Creative Commons (CC) is popular on Flickr. Why put your photos up as CC?
It makes it easier to put images out there for others to share. If you get your work out there others refer back to your image. Then if they are shared on blogs or Facebook your stats are tracked. All clicks and views are stored, but also where is that site coming from but you can drill down on Google to find what people were searching for to find your image. This is where your tags come into play as they are retrieved in search results.

Creative Commons is more readily shareable. Creative Commons can get you presence pushed further into the subject genre that you are into. It is like being well known in a visual form. Students can become known in their field. For example the lego guy is really well known now. Over time he has projects with Gizmodo and Lego themselves made contact and asked him to be one of their photographers. At the beginning he wasn’t a photographer. Flickr taught him how to do it. Because he shared he became known and on the way he learned. The two things go together. I am fascinated by his journey and I feel a part of it.

It is vital to tag photos with keywords. This is critical for others searching. It also makes it easy to  integrate with other social media. I will share my  “graffitiart” tag on Twitter. So it makes it very simple to share out to Twitter, Facebook, Pinterest or Tumblr. With one click and there can be a lot of cross promotion.

It is important to keep your tag clouds succinct but to try and also imagine what people would search for. I like finding my images with my specific tags as search terms.

Flickr teaches CC better than anywhere. It was the place where it all opened up. Copyright Services in the RMIT library can help with those resources as well.

Why share photos to Flickr and not another photo sharing site?
At the time Flickr  was the best thing available. It still is the best because of the way it holds the images with different sizing options, Creative Commons options, and the ability to keep them private or not. In Flickr more capability that belongs to the owner and not the vendor. It has an inbuilt photo imaging editing and enhancing app called Aviary and it’s all free.

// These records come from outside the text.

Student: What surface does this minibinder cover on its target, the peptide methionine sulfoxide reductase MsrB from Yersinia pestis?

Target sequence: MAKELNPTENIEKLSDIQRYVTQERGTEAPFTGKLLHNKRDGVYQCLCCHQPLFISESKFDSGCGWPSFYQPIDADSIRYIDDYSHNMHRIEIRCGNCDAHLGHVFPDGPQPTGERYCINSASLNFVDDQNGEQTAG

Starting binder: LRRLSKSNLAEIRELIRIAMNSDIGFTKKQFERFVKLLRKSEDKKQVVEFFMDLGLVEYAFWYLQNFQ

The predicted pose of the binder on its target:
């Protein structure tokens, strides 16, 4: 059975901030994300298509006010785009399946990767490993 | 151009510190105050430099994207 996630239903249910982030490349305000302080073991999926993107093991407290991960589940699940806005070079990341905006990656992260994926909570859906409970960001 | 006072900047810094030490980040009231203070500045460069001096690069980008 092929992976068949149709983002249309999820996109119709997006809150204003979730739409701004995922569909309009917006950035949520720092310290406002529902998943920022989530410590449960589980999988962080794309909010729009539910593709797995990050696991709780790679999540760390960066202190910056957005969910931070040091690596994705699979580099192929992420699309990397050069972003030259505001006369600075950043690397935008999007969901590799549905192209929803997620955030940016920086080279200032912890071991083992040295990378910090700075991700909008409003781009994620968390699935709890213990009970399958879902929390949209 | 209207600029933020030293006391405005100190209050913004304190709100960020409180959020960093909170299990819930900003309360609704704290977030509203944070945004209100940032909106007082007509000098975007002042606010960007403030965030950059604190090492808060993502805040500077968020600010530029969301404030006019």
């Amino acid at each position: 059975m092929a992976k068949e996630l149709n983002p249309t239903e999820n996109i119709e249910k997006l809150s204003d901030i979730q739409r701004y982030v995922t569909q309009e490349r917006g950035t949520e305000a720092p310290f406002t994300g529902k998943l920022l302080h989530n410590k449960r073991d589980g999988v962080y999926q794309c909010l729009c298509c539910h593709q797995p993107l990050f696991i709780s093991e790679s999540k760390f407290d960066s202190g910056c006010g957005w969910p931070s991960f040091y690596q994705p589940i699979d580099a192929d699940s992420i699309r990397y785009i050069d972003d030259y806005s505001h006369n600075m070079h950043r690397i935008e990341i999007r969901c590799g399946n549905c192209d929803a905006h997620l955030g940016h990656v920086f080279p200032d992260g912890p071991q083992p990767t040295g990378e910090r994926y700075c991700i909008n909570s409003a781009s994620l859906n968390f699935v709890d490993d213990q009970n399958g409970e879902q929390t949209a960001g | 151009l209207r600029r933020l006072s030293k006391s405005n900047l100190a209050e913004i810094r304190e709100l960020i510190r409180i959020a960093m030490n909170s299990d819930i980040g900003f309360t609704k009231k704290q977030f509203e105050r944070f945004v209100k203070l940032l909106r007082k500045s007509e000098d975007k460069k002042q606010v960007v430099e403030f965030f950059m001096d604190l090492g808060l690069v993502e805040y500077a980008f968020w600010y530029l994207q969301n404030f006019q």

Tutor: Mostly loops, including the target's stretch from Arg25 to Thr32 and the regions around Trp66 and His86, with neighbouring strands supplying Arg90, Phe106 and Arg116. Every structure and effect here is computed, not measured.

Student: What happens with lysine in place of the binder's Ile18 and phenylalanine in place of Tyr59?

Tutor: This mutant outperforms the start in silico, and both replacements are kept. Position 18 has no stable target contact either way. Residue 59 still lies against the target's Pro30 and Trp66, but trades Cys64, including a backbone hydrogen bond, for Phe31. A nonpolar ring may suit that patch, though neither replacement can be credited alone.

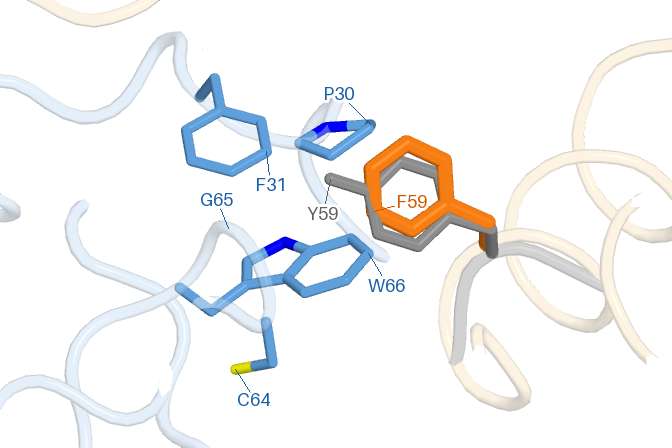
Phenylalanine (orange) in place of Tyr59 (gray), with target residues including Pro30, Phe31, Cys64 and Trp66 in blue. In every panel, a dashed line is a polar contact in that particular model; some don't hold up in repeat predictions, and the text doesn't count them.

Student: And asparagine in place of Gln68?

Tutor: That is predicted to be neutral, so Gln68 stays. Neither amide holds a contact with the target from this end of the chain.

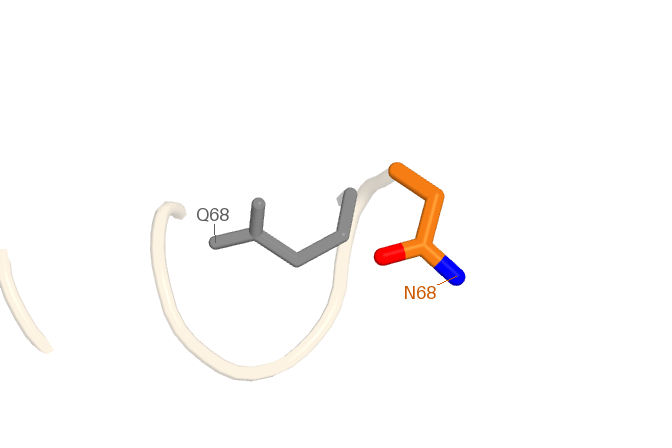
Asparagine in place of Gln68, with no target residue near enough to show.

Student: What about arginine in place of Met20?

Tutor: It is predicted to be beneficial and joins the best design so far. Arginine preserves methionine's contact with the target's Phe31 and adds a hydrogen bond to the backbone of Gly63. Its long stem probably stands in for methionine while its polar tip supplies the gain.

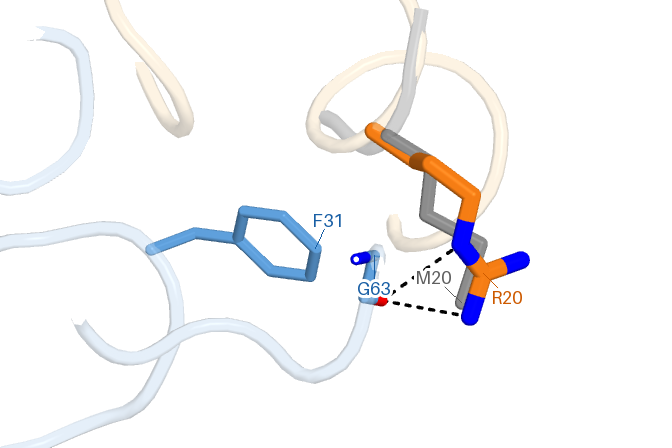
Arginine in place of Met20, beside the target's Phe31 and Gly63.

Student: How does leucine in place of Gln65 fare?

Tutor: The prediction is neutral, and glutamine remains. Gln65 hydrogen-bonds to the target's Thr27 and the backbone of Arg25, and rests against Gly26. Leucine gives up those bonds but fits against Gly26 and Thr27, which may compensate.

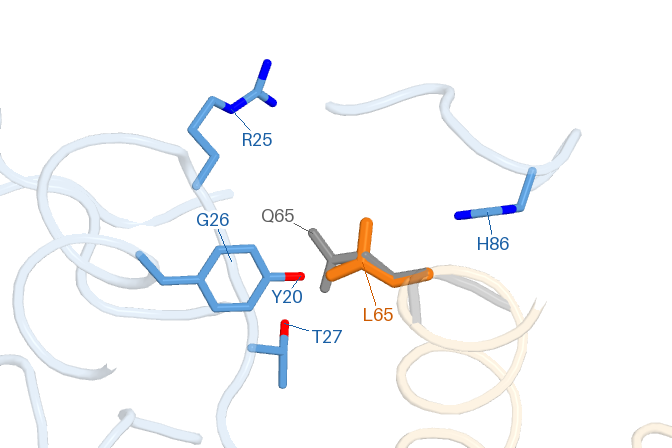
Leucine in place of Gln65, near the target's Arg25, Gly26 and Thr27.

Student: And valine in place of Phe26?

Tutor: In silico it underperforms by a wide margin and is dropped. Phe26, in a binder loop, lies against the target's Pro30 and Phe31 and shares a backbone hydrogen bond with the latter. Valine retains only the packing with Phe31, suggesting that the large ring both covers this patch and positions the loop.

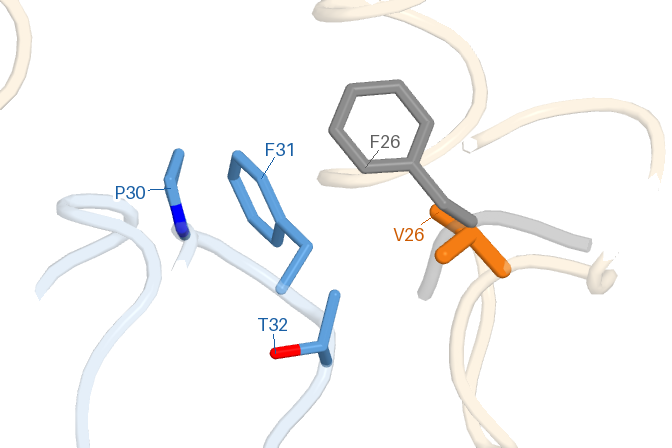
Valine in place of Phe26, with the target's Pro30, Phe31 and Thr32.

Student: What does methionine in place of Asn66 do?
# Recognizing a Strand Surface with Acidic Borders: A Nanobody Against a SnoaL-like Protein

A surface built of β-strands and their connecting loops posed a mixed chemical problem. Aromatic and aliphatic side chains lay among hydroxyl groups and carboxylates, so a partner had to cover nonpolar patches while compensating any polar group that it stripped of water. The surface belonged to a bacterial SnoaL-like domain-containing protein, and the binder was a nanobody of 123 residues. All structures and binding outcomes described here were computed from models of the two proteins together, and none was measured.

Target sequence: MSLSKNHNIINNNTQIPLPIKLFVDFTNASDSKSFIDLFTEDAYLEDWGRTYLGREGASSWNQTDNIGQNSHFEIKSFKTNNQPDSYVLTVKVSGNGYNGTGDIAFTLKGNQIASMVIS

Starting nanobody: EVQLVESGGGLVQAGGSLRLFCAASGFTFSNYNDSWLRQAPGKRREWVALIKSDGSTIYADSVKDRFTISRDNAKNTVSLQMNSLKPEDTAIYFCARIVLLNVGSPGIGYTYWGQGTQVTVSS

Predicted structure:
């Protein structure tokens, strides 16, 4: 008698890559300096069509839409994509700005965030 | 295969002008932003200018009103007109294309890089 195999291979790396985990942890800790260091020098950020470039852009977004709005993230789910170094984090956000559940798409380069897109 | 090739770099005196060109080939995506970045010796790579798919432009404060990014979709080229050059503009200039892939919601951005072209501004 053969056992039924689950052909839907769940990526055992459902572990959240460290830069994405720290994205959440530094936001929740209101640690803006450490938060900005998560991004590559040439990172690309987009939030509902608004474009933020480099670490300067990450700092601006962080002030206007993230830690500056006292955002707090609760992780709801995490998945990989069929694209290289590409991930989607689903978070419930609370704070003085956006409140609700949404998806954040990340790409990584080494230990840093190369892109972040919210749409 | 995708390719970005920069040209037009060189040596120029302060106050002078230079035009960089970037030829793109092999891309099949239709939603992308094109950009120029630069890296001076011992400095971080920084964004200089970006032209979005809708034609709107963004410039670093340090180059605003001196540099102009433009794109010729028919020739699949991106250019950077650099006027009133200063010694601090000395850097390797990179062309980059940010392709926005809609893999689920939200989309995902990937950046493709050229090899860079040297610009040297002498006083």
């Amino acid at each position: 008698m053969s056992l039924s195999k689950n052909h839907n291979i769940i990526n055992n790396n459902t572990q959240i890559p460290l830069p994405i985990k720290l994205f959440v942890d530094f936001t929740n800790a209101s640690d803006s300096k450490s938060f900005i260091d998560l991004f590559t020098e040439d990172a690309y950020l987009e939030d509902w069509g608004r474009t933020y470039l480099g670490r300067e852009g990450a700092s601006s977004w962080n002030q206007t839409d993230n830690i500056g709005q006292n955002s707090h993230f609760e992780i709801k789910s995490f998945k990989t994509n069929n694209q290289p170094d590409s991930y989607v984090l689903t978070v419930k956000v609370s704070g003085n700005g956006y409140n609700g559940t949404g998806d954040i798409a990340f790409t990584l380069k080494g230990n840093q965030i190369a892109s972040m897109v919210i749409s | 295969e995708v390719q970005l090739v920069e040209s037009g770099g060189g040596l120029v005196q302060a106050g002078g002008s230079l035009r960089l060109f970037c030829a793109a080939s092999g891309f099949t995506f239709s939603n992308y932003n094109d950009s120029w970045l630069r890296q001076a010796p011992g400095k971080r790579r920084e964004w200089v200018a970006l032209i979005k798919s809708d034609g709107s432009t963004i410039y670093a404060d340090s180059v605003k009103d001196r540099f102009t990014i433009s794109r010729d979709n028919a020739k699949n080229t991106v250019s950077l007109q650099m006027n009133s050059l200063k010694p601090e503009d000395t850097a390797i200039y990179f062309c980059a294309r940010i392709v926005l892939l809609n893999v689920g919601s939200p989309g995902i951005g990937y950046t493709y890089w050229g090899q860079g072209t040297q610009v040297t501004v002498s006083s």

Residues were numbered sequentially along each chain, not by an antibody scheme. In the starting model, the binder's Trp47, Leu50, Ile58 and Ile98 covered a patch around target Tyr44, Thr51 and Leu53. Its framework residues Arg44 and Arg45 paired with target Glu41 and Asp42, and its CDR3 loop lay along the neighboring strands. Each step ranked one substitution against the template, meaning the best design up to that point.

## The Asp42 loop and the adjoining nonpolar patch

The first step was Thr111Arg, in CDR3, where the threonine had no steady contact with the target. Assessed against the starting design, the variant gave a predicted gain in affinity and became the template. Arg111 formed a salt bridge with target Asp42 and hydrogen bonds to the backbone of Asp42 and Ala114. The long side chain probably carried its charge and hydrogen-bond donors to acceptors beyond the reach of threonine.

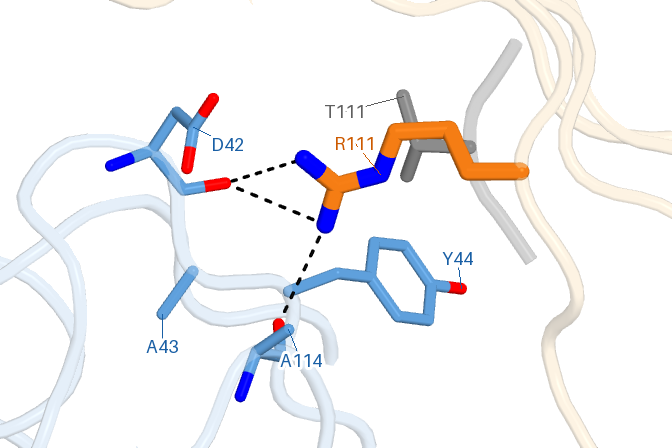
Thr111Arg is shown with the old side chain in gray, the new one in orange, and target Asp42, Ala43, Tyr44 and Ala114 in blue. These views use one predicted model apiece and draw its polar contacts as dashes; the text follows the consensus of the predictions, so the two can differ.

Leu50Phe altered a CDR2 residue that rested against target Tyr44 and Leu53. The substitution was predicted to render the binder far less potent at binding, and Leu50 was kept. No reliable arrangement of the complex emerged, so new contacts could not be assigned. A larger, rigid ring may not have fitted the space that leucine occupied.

And you can put in your own copyright.

What are the advantages in searching Flickr for learning content?
You can search in Flickr for all images or you can just search for those freely available to use through creative commons. In Flickr you get great quality. A lot of professional photographers store their work there. Some have both professional and private accounts as their portfolio. The site is more readily made for image viewing and you get to choose from a wide range of size formats if you only want something small.

During the bushfires I had friends that lost all their photos. I started recommending Flickr as these memories become your archives. In education images have a place. Often photos can have better impact than video. You can get to the point in one place whereas video takes time to get there. From Flickr I have learnt a lot about the world. It’s my photo blog that captures my journey in life and what is meaningful to me.